INSTRUCTIONS FOR THE TASK => Take the data below. Output it exactly from its first line through the line containing "The predicted pose".
━━━━━━━━━━━━━━━━━━━━━━━━━━━━━━
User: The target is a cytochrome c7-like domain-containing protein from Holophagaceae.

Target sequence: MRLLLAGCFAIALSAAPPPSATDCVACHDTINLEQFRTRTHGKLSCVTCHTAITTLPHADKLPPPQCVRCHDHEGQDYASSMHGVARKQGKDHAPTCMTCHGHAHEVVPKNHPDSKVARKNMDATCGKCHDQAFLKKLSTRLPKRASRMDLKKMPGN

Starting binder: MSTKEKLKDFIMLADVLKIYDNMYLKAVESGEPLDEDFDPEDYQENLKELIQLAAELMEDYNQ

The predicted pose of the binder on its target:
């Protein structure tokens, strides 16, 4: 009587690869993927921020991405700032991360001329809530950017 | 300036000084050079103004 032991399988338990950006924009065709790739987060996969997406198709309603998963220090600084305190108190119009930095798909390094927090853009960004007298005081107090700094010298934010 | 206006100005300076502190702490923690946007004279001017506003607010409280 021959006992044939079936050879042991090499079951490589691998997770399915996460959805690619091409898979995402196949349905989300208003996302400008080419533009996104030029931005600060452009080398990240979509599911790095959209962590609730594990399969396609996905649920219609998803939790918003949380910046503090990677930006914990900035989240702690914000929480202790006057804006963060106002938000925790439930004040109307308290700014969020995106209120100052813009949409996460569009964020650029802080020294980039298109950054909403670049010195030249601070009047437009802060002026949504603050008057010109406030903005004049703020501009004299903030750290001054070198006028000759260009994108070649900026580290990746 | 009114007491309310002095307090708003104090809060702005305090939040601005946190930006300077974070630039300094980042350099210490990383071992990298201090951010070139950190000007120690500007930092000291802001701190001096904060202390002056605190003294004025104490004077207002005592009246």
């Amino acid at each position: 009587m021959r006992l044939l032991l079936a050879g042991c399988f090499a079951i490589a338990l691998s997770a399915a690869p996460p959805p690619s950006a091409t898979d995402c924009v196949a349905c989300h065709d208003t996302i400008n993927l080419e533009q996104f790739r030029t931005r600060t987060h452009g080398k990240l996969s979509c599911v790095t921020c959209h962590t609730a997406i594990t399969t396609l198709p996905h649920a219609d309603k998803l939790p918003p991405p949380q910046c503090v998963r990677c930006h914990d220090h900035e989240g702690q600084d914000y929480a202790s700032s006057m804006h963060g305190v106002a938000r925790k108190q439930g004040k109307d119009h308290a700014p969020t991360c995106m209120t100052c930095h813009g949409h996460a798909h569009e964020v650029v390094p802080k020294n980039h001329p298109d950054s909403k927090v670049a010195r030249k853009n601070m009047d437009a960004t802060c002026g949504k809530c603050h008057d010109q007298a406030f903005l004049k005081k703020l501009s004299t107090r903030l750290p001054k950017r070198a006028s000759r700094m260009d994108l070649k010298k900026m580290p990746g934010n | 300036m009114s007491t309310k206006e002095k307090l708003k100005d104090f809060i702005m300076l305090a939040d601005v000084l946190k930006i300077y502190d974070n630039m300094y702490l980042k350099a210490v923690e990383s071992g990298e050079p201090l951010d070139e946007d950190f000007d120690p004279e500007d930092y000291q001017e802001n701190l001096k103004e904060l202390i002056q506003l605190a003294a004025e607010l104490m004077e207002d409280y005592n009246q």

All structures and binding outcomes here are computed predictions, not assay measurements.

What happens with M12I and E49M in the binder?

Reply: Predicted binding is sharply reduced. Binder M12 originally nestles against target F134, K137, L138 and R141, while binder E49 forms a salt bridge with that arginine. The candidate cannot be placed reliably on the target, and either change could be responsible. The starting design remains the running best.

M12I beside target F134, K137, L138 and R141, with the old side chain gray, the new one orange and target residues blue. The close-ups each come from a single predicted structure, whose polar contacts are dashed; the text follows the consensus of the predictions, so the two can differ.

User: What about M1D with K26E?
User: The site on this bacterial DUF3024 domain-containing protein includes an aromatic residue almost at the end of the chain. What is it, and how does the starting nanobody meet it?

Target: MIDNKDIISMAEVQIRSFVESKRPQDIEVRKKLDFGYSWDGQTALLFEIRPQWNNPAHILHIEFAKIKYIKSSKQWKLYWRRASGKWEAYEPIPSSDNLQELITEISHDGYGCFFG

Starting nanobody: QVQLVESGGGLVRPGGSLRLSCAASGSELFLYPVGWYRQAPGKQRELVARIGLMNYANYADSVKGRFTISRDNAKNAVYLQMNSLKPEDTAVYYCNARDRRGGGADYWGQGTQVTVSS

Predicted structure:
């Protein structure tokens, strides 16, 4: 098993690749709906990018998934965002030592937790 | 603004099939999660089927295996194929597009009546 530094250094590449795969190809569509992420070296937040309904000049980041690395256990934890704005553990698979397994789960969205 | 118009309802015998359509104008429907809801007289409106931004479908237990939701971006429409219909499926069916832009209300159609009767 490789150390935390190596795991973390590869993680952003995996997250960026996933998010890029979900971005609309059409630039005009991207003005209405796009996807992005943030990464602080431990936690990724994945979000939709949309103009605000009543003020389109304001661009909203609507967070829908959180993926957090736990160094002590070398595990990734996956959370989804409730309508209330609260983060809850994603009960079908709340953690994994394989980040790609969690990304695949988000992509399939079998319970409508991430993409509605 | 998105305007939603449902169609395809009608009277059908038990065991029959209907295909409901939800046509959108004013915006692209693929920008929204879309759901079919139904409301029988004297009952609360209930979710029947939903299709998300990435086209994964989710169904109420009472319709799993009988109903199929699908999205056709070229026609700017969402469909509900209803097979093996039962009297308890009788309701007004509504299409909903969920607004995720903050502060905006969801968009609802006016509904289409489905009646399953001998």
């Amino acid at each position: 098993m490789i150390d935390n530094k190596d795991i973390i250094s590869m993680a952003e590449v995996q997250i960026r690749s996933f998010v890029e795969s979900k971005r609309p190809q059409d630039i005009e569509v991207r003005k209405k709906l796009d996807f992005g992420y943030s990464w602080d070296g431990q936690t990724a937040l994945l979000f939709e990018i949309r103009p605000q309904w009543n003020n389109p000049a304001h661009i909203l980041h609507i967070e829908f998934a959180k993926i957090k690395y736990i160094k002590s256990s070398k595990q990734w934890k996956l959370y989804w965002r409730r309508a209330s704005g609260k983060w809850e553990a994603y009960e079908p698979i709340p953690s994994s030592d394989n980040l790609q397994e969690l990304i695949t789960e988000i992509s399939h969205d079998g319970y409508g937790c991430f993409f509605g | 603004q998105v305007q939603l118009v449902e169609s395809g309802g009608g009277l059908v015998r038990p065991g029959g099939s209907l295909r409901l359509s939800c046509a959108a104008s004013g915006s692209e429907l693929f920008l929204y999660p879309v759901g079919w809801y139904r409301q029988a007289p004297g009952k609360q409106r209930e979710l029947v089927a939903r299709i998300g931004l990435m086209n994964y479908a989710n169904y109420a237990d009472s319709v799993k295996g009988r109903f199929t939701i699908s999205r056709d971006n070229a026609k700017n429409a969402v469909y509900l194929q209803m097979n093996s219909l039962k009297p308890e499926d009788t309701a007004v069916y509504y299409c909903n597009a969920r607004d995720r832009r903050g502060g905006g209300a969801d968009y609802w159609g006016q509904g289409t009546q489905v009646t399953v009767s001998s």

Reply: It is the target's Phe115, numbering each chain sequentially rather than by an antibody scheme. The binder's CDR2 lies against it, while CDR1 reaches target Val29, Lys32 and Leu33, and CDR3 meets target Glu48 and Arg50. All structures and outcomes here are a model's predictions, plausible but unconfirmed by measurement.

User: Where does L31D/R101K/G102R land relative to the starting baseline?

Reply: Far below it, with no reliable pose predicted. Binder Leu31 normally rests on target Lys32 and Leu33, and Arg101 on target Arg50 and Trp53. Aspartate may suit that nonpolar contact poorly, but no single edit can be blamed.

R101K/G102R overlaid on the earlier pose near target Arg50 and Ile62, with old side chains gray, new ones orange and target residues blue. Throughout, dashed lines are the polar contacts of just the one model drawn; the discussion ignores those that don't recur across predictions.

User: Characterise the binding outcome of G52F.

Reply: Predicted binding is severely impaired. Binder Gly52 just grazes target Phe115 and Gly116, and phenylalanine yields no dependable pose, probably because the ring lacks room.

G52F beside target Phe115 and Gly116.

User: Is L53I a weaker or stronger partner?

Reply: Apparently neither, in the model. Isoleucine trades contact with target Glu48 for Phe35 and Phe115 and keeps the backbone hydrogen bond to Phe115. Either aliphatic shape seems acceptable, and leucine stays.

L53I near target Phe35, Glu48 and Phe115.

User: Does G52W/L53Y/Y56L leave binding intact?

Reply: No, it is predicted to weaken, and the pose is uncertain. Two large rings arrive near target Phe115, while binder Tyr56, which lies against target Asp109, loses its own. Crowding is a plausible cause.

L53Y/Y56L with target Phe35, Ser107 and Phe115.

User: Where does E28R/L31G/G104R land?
━━━━━━━━━━━━━━━━━━━━━━━━━━━━━━
SOLUTION =>
User: The target is a cytochrome c7-like domain-containing protein from Holophagaceae.

Target sequence: MRLLLAGCFAIALSAAPPPSATDCVACHDTINLEQFRTRTHGKLSCVTCHTAITTLPHADKLPPPQCVRCHDHEGQDYASSMHGVARKQGKDHAPTCMTCHGHAHEVVPKNHPDSKVARKNMDATCGKCHDQAFLKKLSTRLPKRASRMDLKKMPGN

Starting binder: MSTKEKLKDFIMLADVLKIYDNMYLKAVESGEPLDEDFDPEDYQENLKELIQLAAELMEDYNQ

The predicted pose of the binder on its target:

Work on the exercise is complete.